**Task instructions:**
Your copy should start at the line with "Colleague: This mutant" and end at the line with "Scientist: What about Y27W, with" in the data below. Transcribe only those lines, exactly, pictures excluded.

**Data under study:**

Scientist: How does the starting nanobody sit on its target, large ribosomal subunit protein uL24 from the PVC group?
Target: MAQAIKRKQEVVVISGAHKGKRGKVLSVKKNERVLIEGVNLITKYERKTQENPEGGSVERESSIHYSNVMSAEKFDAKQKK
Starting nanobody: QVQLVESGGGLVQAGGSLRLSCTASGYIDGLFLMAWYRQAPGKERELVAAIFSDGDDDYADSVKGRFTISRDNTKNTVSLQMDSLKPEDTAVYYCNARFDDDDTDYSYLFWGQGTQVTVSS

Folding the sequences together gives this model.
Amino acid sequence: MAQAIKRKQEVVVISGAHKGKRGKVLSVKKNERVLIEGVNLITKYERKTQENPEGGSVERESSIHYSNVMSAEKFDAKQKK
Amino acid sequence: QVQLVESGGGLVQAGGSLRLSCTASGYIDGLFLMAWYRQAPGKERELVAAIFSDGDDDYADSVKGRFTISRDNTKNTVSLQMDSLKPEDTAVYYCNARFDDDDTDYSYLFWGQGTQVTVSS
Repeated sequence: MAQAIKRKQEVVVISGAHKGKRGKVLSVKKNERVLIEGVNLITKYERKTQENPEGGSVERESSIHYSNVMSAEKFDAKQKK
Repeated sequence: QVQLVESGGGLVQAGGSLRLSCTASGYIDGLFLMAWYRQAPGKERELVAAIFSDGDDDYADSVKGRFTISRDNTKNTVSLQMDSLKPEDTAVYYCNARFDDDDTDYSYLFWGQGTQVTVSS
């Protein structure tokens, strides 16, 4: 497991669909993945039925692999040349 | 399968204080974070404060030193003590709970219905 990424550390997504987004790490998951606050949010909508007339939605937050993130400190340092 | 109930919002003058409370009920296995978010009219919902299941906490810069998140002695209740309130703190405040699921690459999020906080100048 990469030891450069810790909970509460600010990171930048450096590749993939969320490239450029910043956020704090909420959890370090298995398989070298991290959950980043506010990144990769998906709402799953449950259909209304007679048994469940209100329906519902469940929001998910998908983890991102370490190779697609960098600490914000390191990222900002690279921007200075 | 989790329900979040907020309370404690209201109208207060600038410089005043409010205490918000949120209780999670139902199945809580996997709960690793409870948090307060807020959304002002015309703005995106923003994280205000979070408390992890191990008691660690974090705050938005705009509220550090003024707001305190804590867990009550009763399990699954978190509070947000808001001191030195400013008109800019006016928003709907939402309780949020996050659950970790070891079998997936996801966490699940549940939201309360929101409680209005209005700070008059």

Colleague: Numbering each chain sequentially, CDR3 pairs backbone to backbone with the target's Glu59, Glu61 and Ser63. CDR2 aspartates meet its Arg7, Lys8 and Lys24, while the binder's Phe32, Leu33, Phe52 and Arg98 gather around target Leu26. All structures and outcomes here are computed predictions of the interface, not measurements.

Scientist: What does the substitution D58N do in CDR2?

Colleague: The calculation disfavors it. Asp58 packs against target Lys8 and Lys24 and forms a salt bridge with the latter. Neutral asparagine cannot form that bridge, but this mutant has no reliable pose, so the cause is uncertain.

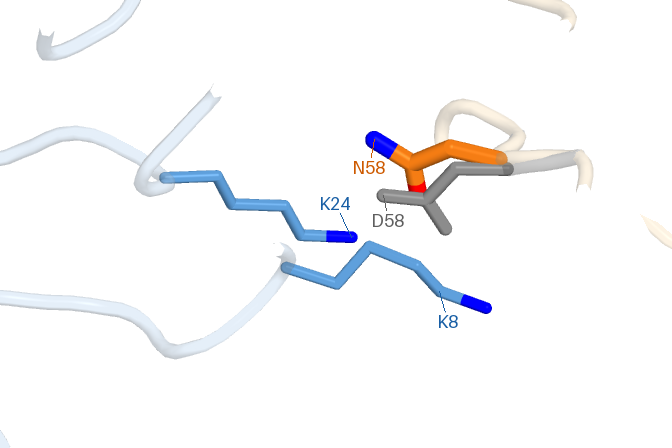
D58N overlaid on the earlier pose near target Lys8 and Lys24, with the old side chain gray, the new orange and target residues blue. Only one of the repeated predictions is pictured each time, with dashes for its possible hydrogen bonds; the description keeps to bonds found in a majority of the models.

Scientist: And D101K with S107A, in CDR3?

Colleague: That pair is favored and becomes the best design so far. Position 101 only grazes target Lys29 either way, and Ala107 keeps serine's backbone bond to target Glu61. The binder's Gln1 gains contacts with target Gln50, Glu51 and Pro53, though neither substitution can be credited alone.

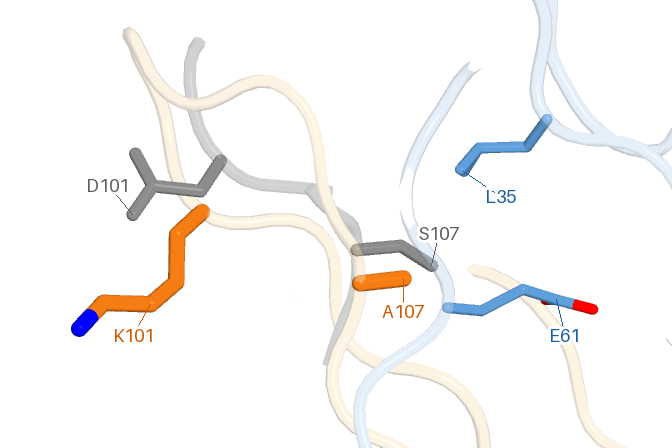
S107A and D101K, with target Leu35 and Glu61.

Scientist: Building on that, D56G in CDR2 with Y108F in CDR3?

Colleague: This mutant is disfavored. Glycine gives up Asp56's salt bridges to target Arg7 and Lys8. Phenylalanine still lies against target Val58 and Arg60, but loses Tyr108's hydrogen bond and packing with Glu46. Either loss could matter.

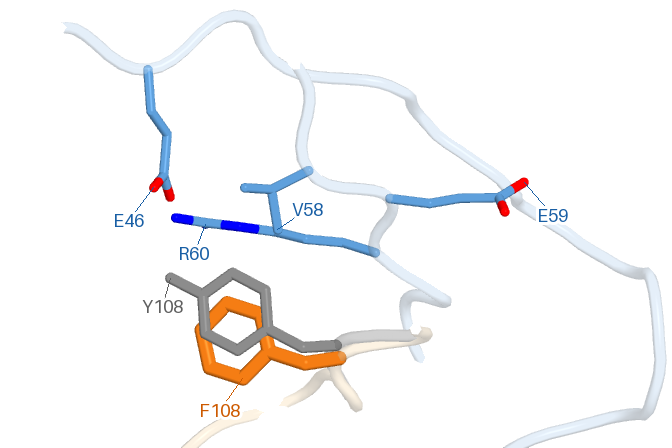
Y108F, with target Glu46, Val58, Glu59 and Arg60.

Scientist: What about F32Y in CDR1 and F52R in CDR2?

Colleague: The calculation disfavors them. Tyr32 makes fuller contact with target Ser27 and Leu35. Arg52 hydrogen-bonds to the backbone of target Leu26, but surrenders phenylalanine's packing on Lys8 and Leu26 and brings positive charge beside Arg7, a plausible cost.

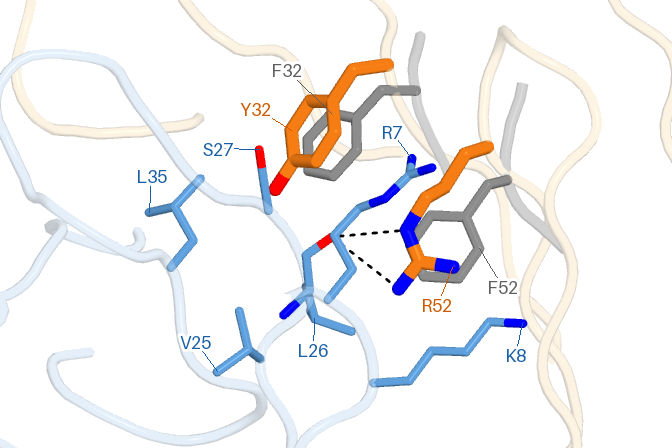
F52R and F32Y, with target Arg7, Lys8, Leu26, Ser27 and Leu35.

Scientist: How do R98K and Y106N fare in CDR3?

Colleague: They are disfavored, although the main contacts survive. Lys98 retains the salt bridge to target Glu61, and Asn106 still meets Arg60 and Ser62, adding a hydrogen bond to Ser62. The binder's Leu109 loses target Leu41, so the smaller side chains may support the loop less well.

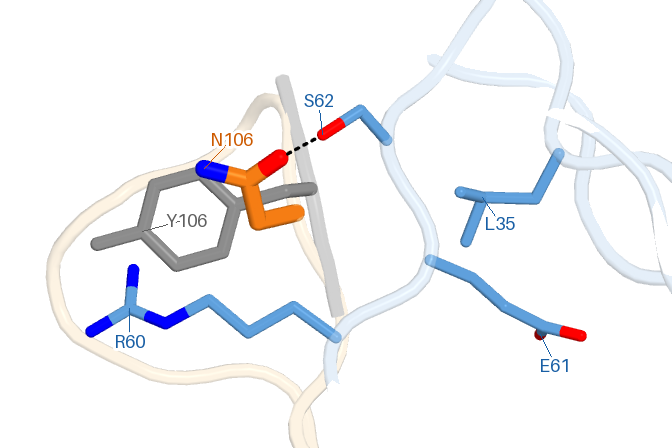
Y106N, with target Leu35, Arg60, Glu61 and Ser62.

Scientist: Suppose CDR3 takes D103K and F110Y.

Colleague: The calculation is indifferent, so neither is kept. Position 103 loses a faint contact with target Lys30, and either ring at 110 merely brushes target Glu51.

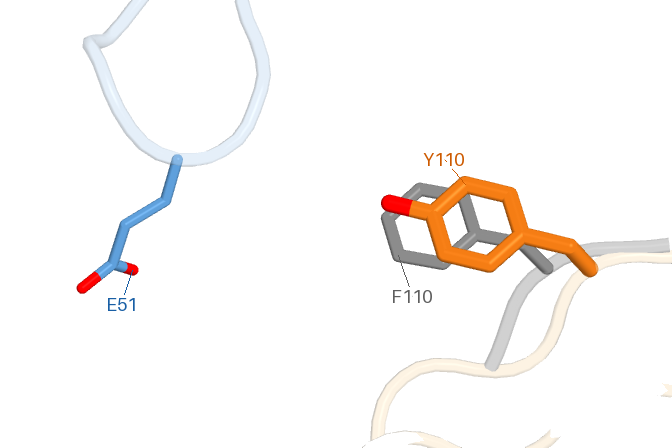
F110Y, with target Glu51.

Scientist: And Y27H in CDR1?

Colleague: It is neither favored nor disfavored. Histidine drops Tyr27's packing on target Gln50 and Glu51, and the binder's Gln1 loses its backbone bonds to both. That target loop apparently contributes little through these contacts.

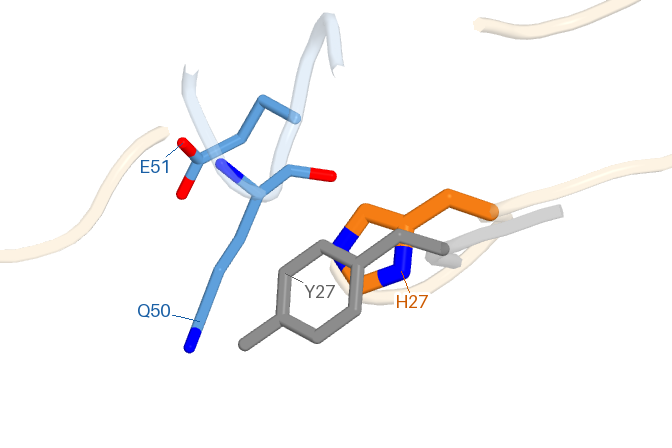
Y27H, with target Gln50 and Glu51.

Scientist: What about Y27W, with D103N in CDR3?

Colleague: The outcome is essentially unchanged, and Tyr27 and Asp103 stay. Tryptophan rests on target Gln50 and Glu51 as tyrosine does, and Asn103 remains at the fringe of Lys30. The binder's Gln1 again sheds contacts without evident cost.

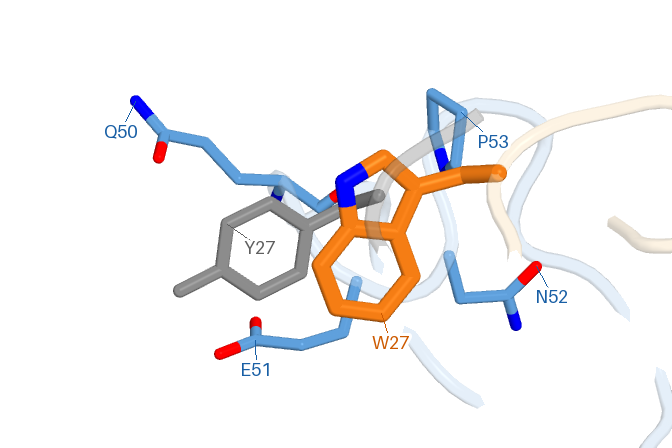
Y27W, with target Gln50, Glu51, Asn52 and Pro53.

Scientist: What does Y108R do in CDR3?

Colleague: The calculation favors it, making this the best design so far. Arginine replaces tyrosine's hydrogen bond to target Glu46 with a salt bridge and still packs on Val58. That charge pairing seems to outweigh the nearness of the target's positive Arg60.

**Response box:**
Colleague: This mutant is disfavored. Glycine gives up Asp56's salt bridges to target Arg7 and Lys8. Phenylalanine still lies against target Val58 and Arg60, but loses Tyr108's hydrogen bond and packing with Glu46. Either loss could matter.

Y108F, with target Glu46, Val58, Glu59 and Arg60.

Scientist: What about F32Y in CDR1 and F52R in CDR2?

Colleague: The calculation disfavors them. Tyr32 makes fuller contact with target Ser27 and Leu35. Arg52 hydrogen-bonds to the backbone of target Leu26, but surrenders phenylalanine's packing on Lys8 and Leu26 and brings positive charge beside Arg7, a plausible cost.

F52R and F32Y, with target Arg7, Lys8, Leu26, Ser27 and Leu35.

Scientist: How do R98K and Y106N fare in CDR3?

Colleague: They are disfavored, although the main contacts survive. Lys98 retains the salt bridge to target Glu61, and Asn106 still meets Arg60 and Ser62, adding a hydrogen bond to Ser62. The binder's Leu109 loses target Leu41, so the smaller side chains may support the loop less well.

Y106N, with target Leu35, Arg60, Glu61 and Ser62.

Scientist: Suppose CDR3 takes D103K and F110Y.

Colleague: The calculation is indifferent, so neither is kept. Position 103 loses a faint contact with target Lys30, and either ring at 110 merely brushes target Glu51.

F110Y, with target Glu51.

Scientist: And Y27H in CDR1?

Colleague: It is neither favored nor disfavored. Histidine drops Tyr27's packing on target Gln50 and Glu51, and the binder's Gln1 loses its backbone bonds to both. That target loop apparently contributes little through these contacts.

Y27H, with target Gln50 and Glu51.

Scientist: What about Y27W, with D103N in CDR3?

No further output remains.